My thoughts on book/film recommendations » one woman cine

Posted by ClearSkies on January 16, 2007, at 20:39:34

In reply to Joy Luck Club + stereotypes... - Auntie Mel, posted by one woman cine on January 16, 2007, at 11:16:13

Isn't it wonderful how we can help enrich others' points of view by merely suggesting that they read a book or watch a film? If one is housebound, or unable to travel, being able to read or watch about another's views and experiences becomes invaluable, irreplaceable.

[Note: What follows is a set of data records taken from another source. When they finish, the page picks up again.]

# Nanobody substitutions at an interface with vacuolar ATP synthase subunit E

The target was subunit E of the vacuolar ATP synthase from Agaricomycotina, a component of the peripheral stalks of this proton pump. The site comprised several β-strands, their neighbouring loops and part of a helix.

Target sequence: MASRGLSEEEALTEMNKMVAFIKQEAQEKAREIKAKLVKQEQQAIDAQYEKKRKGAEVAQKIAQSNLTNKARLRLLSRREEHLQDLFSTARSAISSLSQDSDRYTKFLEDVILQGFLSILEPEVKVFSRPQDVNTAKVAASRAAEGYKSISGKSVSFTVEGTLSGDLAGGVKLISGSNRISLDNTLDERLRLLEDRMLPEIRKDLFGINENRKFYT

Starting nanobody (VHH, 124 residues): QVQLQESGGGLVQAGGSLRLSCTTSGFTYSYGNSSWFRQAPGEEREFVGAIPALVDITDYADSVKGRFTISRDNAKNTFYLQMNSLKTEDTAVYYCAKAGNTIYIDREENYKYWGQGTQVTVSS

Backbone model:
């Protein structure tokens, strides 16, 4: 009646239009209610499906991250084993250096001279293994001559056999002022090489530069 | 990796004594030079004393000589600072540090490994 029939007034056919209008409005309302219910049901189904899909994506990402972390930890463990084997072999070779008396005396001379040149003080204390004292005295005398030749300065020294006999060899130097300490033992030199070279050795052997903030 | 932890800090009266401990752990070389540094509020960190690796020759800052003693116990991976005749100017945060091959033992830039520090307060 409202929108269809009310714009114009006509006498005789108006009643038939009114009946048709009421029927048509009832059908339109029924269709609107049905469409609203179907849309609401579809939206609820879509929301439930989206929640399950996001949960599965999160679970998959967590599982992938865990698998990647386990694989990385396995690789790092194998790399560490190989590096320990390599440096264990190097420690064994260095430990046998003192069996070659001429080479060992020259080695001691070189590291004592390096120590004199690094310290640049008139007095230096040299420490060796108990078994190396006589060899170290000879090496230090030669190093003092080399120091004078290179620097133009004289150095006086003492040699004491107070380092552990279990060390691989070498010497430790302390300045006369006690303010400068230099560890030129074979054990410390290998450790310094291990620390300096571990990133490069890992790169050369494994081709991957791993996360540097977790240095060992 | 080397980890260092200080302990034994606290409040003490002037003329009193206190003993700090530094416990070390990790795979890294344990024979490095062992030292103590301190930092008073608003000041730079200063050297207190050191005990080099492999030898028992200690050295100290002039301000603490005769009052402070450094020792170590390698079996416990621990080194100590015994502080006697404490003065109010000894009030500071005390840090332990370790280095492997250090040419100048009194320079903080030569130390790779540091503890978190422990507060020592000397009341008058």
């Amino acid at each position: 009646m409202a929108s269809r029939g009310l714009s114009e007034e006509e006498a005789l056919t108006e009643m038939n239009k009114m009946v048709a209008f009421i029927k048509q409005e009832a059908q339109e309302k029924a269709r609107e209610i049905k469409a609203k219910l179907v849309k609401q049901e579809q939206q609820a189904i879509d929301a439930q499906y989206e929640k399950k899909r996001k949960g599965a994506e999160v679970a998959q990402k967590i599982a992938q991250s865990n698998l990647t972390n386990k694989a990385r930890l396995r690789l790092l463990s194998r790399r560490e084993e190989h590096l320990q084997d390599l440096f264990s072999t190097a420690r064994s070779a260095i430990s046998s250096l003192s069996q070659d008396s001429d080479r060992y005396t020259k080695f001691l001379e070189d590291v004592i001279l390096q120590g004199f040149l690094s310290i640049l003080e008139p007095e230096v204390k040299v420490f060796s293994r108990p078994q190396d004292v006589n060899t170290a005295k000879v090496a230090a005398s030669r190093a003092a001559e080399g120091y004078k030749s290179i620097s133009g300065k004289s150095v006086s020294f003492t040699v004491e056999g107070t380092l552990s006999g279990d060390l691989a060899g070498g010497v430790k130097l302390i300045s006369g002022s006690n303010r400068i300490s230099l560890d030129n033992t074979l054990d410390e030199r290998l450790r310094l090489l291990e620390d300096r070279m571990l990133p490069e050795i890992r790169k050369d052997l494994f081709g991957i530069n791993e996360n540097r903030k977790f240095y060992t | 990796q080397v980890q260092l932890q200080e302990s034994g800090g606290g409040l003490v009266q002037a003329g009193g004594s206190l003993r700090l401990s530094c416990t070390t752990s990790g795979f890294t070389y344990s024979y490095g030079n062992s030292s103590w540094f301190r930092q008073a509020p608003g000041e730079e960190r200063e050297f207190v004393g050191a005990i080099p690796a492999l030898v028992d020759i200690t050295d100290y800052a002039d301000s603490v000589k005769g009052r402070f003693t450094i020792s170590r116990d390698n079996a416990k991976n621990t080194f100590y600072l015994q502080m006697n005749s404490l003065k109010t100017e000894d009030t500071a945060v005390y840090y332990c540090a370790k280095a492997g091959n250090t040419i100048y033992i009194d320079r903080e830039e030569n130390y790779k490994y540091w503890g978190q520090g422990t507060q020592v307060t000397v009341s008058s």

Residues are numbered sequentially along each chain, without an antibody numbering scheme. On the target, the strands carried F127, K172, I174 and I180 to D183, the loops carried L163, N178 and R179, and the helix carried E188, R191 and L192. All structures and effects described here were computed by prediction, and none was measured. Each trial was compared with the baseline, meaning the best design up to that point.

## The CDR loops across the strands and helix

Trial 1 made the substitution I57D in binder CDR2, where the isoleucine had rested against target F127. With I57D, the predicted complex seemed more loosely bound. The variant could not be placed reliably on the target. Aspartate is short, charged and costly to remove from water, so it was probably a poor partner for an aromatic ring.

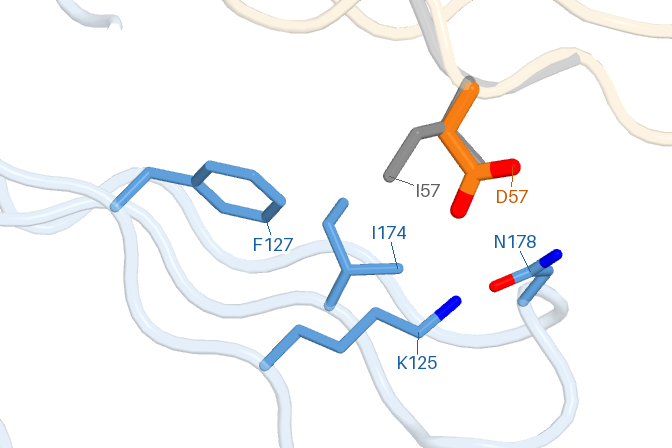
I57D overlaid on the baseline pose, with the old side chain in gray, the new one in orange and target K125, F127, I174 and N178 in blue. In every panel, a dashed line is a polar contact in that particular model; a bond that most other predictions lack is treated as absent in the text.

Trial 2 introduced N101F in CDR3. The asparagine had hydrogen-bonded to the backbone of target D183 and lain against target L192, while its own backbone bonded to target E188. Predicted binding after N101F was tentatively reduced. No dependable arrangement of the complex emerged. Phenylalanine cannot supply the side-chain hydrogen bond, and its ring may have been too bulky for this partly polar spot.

> I must respectfully disagree with Joy Luck Club...
>

Have you read a book that might flesh out the author's story? Something that has resonated with you, perhaps?

>
>
> By extension of Auntie Mel's and Kath's "Joy Luck Club" -
>
>
> For understanding groups we don't understand, read book "XYZ"
>

Or, maybe, "for insight in trying to understand groups we don't understand, read book "XYZ" ."

>
> watch (or read) One Flew over the Cuckoo's nest to understand the mentally ill.
>

I'd also suggest reading Sylvia Plath's "The Bell Jar", and also "The Noonday Demon", and "An Unquiet Mind". All excellent books, all with their own stories to tell.

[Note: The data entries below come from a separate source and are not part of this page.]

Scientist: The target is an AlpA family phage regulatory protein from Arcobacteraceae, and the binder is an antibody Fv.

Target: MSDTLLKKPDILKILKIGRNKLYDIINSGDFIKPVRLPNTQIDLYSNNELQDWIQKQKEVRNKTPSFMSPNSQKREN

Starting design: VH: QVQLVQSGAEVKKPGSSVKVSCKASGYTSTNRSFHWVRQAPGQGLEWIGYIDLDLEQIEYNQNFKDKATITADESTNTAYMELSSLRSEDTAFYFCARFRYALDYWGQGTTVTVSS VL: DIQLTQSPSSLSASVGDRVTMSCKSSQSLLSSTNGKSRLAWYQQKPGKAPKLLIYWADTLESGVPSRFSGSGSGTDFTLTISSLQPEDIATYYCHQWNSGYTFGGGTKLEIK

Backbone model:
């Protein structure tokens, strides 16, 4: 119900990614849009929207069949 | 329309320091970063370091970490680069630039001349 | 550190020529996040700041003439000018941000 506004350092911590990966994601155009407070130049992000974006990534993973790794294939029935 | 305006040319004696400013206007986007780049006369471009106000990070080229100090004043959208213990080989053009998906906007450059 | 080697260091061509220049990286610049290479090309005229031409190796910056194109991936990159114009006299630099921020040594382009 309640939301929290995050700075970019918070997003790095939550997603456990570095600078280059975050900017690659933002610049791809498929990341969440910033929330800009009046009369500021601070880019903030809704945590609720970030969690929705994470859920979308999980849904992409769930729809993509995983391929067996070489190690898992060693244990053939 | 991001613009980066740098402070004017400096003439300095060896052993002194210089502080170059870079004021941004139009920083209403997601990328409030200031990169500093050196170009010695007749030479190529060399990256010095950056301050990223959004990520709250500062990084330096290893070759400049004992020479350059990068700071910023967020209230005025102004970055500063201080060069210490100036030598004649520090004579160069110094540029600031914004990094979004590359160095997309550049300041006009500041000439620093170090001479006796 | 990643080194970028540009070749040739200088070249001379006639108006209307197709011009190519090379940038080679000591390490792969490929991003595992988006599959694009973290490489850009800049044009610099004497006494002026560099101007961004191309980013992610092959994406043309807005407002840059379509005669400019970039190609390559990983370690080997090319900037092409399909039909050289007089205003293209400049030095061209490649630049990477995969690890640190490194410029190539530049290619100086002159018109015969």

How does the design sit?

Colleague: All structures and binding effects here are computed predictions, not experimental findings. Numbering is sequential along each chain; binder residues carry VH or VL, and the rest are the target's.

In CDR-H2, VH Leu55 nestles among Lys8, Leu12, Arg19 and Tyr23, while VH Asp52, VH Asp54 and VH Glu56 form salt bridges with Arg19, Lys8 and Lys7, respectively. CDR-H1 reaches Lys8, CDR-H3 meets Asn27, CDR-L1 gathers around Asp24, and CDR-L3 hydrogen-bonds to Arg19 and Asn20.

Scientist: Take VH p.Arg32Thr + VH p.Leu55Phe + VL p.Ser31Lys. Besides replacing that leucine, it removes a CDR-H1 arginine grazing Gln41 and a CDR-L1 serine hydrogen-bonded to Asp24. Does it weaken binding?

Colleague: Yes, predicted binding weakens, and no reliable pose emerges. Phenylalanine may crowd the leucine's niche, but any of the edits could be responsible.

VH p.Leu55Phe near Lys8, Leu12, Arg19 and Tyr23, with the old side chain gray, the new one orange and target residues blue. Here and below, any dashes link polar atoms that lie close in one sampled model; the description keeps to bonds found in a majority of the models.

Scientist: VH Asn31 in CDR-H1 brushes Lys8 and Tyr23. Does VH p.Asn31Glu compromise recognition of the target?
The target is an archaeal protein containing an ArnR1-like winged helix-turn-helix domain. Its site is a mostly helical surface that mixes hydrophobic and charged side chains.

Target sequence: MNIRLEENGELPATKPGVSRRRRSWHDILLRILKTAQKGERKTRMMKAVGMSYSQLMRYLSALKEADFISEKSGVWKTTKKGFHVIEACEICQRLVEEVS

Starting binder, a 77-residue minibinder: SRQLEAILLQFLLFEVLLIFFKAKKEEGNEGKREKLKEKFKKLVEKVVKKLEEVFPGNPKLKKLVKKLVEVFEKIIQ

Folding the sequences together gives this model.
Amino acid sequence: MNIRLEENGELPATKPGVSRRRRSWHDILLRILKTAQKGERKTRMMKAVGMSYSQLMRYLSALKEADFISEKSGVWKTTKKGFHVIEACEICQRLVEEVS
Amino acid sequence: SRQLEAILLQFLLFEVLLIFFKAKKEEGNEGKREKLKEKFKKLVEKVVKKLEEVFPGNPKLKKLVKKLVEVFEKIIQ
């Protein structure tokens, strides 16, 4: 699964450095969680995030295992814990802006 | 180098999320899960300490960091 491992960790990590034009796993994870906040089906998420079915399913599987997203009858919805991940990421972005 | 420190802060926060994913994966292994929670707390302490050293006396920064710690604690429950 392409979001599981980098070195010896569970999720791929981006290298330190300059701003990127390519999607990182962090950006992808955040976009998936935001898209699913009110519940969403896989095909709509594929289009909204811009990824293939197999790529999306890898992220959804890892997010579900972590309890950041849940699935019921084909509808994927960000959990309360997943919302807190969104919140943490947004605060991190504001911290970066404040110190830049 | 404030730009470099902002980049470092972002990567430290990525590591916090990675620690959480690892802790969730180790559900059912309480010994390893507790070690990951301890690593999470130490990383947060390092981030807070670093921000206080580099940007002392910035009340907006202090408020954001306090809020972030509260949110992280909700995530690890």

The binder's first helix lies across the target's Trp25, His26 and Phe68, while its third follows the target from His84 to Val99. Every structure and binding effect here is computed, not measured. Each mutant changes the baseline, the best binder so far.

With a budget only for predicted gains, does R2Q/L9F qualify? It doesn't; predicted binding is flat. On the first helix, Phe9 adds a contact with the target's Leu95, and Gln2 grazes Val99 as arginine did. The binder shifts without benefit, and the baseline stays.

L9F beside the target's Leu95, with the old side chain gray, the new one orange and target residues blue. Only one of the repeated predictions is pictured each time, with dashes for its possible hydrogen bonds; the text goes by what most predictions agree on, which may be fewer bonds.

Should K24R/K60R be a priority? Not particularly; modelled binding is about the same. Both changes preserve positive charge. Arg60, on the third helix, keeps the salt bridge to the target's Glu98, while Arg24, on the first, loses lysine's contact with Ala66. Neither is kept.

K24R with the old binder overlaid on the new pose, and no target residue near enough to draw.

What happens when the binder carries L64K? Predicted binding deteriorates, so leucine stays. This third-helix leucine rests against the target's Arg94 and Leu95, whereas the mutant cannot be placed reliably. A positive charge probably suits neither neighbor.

> watch the Lone Ranger to understand American Indians...
>

I liked the movie "Smoke Signals" for its take on modern reservation life. ("Don't laugh so much," says one character. "You're supposed to look stoic.")

> read (or watch) Huckleberry Finn or the Color purple to understand african americans...
>

Hmmm, Olivia Butler? Maya Angelou? How about a Spike Lee film?

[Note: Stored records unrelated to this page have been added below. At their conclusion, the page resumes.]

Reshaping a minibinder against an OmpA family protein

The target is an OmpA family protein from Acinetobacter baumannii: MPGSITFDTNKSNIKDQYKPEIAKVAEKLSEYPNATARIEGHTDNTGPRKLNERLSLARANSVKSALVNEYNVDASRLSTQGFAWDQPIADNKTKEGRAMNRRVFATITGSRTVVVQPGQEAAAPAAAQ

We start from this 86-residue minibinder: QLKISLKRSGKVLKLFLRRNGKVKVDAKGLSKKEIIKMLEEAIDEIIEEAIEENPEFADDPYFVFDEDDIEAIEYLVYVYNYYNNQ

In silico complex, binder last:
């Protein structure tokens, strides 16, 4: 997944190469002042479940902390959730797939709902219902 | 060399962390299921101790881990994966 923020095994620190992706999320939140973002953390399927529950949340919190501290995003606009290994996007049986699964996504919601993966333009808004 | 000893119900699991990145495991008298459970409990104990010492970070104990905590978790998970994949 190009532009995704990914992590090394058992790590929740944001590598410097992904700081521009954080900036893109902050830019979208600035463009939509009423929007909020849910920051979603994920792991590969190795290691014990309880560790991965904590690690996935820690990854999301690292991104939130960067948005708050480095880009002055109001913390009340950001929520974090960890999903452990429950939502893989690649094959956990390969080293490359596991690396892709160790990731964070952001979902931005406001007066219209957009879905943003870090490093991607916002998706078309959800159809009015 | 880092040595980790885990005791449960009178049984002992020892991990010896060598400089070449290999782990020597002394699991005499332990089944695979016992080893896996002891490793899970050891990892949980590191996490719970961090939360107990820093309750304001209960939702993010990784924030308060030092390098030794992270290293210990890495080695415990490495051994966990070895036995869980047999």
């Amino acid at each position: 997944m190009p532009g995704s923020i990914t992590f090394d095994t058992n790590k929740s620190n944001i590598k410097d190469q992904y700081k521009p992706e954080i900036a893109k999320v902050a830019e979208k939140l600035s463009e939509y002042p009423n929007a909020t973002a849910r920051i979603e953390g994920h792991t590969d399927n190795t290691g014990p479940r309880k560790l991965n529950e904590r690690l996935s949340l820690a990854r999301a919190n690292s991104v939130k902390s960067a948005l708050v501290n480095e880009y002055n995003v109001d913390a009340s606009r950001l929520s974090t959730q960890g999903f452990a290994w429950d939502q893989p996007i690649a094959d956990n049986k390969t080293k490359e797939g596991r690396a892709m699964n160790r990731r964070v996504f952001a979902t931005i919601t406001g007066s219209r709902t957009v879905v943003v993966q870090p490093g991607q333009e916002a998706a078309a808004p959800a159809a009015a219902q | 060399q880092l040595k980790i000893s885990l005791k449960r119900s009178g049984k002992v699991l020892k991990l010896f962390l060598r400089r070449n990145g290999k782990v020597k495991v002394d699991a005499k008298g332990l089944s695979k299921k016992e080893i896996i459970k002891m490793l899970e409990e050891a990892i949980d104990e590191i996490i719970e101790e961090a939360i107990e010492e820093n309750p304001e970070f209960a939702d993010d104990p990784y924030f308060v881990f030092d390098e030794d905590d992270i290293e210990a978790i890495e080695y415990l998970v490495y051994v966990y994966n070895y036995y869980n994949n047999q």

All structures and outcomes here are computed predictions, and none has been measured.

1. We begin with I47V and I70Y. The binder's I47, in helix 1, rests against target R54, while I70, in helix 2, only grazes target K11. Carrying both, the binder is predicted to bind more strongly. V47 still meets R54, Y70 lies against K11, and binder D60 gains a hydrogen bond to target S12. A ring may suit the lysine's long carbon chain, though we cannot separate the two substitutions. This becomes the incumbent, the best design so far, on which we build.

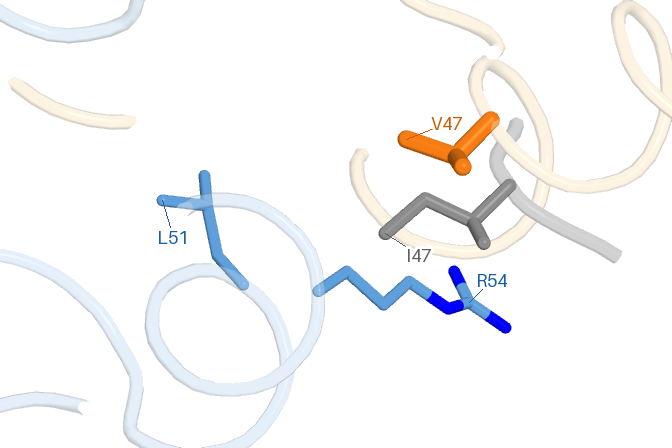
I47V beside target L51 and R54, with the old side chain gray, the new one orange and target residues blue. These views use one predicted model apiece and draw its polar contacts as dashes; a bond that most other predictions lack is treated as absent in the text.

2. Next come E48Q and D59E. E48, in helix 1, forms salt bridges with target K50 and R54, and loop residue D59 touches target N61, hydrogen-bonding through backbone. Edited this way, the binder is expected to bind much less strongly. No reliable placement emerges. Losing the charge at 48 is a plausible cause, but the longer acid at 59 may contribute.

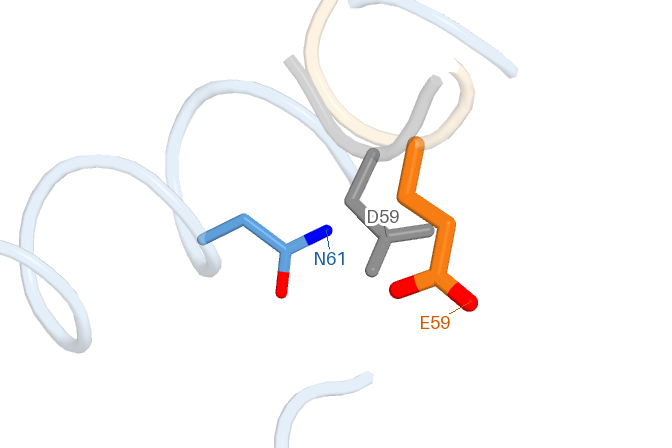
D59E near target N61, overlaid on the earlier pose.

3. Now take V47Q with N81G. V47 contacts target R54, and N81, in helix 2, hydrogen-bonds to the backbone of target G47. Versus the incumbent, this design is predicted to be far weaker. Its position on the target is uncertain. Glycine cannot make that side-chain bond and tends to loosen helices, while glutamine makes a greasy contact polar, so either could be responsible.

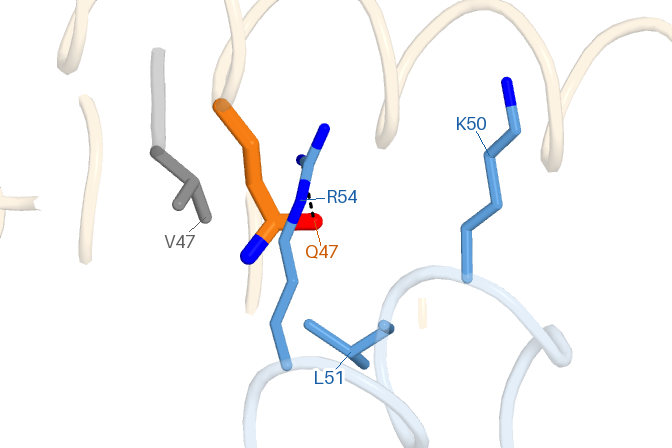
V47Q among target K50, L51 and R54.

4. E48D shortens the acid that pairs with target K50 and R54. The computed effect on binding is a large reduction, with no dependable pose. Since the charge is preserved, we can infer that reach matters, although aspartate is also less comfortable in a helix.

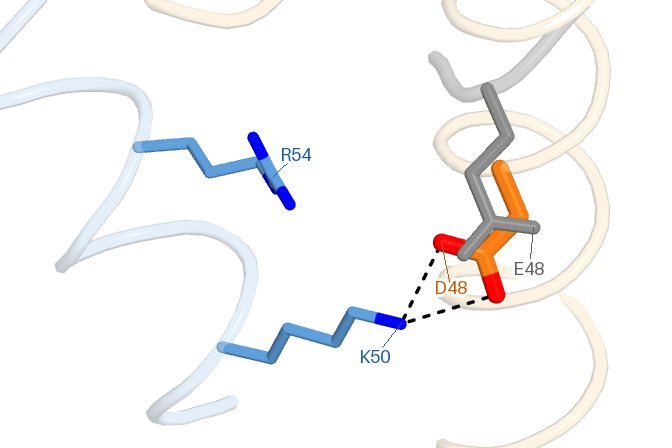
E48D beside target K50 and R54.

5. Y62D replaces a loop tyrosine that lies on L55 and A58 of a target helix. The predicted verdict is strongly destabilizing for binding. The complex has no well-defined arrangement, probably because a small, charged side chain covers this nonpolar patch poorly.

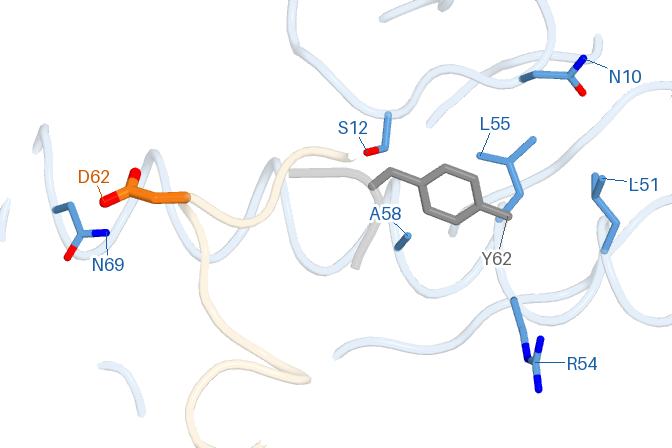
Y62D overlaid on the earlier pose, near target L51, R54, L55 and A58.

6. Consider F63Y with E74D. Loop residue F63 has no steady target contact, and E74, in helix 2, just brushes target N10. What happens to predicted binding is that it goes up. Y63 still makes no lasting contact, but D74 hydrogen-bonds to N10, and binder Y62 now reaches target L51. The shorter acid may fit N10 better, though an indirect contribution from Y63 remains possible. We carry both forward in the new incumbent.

> To understand the South, read Flannery O'connor or Tennesee William's "streetcar named desire"
>
> Watch the Sopranos to understand Italian americans.
>
> & on it goes.....

Indeed, on and on it goes... reading, watching films, exposing ourselves to literature and art from cultures foreign to ours is what sparks enquiry; leads to understanding, revelation, compassion....

I did read a certain tone into your post, one woman cine. I interpreted it as less than supportive of another poster's suggestion. Perhaps that's because of our personal styles. I tend to be informal and often flippant - though I'm dead serious here. It is impossible to "read" intent in the posts here.